Collected data entries

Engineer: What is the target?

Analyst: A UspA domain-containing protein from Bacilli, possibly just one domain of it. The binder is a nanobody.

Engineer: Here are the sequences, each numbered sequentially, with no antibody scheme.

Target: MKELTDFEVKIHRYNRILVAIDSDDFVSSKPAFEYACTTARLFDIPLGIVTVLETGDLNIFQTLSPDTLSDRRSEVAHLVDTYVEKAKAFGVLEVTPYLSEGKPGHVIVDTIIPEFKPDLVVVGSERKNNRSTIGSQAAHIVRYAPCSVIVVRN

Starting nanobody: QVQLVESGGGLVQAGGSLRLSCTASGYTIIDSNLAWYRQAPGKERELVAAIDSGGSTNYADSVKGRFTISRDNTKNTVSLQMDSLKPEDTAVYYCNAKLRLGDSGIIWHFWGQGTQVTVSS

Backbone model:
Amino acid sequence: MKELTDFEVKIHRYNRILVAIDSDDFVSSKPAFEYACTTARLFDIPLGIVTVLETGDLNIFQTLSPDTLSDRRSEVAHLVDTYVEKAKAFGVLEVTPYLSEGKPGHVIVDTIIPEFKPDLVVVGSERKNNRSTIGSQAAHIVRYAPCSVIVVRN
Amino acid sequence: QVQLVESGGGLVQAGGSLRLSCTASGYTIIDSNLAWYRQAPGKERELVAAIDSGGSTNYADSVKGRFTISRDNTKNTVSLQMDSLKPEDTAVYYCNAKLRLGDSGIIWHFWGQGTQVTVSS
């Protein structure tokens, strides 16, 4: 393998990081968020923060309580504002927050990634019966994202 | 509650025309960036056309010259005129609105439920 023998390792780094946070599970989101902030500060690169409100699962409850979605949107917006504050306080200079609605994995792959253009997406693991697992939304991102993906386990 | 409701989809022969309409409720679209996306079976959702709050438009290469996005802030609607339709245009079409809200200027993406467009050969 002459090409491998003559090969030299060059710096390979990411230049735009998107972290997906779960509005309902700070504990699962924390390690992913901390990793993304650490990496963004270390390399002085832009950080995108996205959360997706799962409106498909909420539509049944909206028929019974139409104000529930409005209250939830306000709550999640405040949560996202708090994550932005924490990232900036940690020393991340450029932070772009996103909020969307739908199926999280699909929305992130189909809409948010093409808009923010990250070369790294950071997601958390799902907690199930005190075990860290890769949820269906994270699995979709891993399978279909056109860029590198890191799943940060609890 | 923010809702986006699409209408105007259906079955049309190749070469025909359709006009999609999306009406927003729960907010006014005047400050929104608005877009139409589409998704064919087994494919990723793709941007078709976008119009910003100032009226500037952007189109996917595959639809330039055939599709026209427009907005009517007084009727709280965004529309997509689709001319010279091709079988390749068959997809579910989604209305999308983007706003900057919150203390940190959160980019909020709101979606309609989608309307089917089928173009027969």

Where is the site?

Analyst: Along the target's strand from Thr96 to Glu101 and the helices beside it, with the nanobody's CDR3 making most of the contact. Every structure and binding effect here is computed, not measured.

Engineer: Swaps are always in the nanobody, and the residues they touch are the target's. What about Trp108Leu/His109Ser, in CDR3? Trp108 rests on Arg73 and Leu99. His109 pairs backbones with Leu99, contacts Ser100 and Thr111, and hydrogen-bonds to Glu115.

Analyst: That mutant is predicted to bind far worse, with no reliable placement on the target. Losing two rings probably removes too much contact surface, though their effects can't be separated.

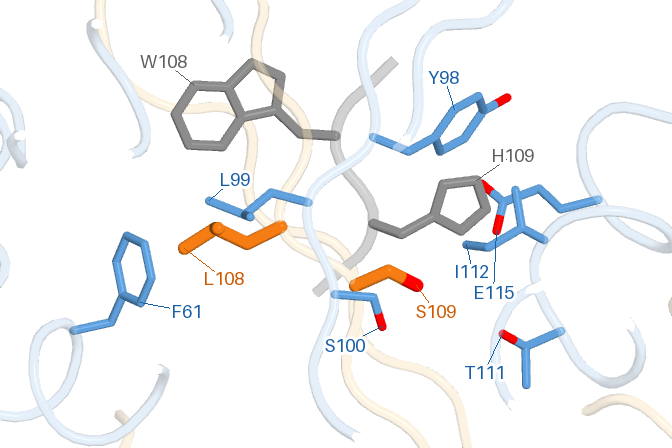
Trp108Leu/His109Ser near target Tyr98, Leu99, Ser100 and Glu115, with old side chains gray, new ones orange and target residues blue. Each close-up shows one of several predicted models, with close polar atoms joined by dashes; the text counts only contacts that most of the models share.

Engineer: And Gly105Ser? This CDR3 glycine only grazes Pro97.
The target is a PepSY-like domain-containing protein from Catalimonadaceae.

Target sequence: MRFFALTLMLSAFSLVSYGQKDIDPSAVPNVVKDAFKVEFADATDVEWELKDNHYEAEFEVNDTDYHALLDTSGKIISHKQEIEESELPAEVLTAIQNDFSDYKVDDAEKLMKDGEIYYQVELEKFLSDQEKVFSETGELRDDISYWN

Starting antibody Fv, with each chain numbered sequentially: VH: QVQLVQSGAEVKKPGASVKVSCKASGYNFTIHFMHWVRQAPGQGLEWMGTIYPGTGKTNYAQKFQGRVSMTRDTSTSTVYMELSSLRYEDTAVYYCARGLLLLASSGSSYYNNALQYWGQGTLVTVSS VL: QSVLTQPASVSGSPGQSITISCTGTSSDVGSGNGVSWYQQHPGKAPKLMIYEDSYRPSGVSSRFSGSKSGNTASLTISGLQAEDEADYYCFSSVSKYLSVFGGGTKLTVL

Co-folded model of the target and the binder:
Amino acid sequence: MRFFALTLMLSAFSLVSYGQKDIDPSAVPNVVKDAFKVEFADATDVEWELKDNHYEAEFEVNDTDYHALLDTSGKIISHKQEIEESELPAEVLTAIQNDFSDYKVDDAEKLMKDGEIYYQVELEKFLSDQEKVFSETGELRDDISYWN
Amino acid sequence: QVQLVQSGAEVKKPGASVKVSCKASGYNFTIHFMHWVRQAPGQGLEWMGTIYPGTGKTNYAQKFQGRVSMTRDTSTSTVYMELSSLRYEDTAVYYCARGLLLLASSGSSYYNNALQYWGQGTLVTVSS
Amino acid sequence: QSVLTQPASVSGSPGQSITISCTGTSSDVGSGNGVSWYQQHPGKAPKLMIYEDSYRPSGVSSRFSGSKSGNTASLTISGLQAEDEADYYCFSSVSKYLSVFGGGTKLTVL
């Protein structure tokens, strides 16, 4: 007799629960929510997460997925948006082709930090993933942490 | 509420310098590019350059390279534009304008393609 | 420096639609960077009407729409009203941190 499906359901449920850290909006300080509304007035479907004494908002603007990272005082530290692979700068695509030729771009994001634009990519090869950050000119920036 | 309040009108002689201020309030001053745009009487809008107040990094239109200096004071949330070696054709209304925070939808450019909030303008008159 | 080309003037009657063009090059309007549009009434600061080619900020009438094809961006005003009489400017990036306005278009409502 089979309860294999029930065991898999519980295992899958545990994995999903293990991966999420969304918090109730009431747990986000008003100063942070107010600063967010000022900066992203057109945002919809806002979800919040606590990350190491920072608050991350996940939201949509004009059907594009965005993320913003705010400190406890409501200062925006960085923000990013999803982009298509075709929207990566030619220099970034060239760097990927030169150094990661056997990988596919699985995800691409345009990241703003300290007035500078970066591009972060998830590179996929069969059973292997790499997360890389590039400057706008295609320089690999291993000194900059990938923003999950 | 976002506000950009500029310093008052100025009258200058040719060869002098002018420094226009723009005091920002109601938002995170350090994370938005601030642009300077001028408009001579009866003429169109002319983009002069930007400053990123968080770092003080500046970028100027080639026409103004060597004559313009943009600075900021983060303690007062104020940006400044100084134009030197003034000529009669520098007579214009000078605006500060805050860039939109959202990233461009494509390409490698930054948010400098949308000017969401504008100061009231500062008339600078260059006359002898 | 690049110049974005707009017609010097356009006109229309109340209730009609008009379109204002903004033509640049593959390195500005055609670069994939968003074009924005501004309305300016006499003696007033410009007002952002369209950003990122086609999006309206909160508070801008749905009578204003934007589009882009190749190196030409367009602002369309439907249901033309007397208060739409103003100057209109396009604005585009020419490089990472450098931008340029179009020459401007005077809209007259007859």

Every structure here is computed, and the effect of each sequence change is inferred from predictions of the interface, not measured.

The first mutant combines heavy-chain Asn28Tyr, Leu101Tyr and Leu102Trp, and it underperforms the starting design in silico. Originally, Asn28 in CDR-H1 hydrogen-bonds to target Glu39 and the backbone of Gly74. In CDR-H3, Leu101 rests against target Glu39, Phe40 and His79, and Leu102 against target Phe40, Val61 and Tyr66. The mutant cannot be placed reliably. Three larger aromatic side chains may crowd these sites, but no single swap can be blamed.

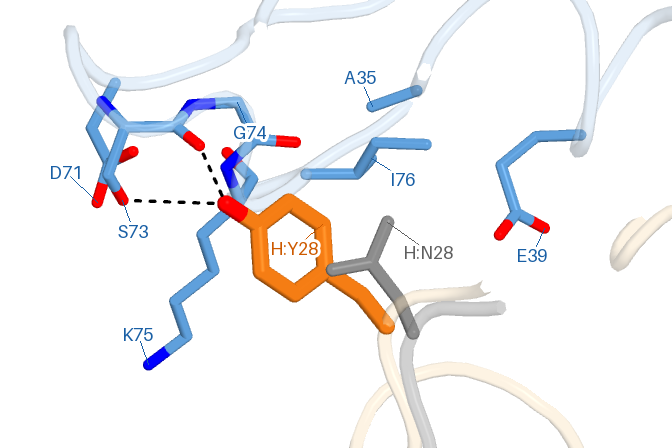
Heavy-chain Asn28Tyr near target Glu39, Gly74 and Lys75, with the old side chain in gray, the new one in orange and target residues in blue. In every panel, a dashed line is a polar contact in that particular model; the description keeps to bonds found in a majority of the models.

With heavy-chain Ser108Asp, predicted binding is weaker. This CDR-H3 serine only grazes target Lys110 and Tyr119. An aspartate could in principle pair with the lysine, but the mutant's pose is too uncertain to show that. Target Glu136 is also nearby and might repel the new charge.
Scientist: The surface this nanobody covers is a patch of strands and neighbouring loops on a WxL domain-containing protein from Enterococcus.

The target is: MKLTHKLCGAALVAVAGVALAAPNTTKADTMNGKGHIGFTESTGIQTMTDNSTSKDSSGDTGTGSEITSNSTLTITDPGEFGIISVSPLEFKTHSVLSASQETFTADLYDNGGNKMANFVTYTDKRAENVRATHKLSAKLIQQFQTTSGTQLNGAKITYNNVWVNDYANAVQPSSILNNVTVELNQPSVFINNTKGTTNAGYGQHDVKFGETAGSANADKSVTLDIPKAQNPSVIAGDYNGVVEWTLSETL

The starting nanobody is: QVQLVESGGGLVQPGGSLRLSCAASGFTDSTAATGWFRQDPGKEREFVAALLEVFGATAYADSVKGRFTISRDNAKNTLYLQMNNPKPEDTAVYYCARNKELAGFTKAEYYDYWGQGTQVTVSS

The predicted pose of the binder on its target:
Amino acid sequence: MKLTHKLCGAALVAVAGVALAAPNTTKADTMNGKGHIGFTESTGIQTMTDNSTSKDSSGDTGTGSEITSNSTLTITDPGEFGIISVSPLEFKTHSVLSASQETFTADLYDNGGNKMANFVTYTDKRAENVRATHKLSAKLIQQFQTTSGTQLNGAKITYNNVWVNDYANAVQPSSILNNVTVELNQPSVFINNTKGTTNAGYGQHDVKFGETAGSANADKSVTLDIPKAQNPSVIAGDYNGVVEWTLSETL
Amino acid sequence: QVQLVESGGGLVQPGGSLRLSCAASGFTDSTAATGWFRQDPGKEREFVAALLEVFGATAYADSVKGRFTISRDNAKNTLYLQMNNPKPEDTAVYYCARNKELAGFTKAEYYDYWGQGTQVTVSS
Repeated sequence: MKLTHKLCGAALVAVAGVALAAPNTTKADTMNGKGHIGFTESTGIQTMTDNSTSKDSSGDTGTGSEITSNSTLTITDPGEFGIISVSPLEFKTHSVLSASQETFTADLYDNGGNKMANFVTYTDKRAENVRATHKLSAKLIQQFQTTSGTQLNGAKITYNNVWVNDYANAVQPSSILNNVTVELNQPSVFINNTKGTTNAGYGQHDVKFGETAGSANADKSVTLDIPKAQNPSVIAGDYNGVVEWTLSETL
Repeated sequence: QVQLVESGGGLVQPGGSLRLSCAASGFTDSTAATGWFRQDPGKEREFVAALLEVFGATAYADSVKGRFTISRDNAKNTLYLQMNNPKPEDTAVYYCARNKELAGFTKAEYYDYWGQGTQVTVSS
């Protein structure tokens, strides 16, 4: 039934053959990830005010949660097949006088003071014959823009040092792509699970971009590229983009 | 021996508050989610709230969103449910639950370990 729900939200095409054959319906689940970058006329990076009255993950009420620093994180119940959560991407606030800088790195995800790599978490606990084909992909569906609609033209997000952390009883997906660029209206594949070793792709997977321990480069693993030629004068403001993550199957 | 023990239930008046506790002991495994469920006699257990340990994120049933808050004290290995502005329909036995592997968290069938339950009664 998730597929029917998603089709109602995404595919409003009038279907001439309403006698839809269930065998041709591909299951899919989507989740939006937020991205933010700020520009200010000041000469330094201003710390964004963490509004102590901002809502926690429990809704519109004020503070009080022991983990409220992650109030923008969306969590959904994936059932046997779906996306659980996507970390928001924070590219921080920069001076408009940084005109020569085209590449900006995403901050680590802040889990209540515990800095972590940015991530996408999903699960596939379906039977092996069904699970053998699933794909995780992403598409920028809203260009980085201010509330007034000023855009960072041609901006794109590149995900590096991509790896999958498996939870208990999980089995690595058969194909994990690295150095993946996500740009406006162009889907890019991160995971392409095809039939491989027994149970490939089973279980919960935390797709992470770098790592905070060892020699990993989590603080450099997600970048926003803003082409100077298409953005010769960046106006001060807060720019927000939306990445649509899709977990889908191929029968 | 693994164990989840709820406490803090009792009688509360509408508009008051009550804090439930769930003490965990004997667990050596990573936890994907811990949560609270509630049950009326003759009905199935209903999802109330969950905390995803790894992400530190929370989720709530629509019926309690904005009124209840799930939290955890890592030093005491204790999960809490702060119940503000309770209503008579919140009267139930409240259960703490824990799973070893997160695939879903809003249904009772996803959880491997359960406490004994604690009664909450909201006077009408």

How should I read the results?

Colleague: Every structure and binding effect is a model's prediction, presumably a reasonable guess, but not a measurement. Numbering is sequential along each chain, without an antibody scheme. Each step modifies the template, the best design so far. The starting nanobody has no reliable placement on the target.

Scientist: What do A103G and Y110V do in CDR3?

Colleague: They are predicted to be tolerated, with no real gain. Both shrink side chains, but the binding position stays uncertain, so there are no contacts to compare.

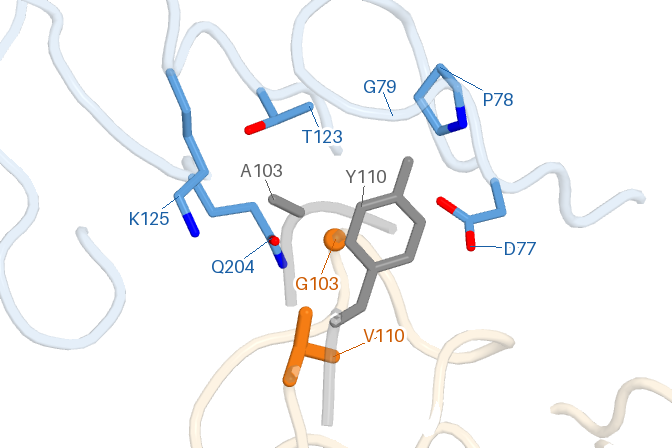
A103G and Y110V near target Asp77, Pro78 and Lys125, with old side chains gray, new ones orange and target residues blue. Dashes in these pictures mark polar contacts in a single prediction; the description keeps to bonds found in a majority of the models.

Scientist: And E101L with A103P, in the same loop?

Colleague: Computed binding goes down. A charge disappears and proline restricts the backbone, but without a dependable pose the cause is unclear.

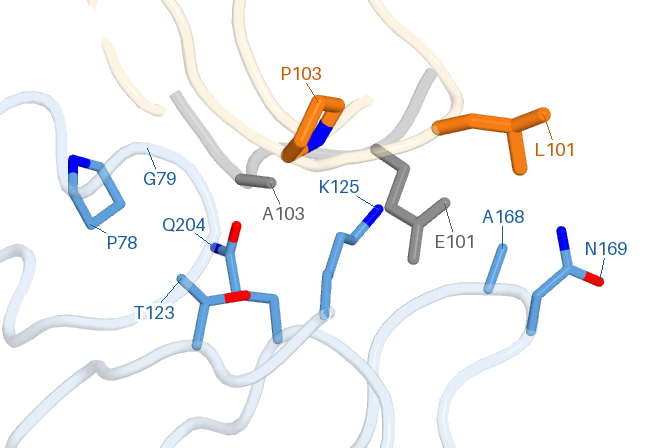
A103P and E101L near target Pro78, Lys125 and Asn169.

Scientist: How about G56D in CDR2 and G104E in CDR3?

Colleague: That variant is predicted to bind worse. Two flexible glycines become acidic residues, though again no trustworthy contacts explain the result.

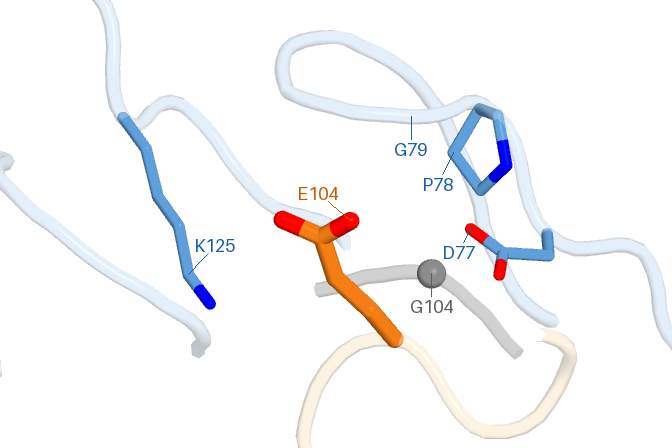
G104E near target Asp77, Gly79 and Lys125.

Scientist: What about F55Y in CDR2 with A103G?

## Your task
Look through the entries above and quote exactly the lines from the line with "Trp108Leu/His109Ser near target" to the line with "The target is a", counting both of those lines.

## Answer to the exercise
Trp108Leu/His109Ser near target Tyr98, Leu99, Ser100 and Glu115, with old side chains gray, new ones orange and target residues blue. Each close-up shows one of several predicted models, with close polar atoms joined by dashes; the text counts only contacts that most of the models share.

Engineer: And Gly105Ser? This CDR3 glycine only grazes Pro97.
The target is a PepSY-like domain-containing protein from Catalimonadaceae.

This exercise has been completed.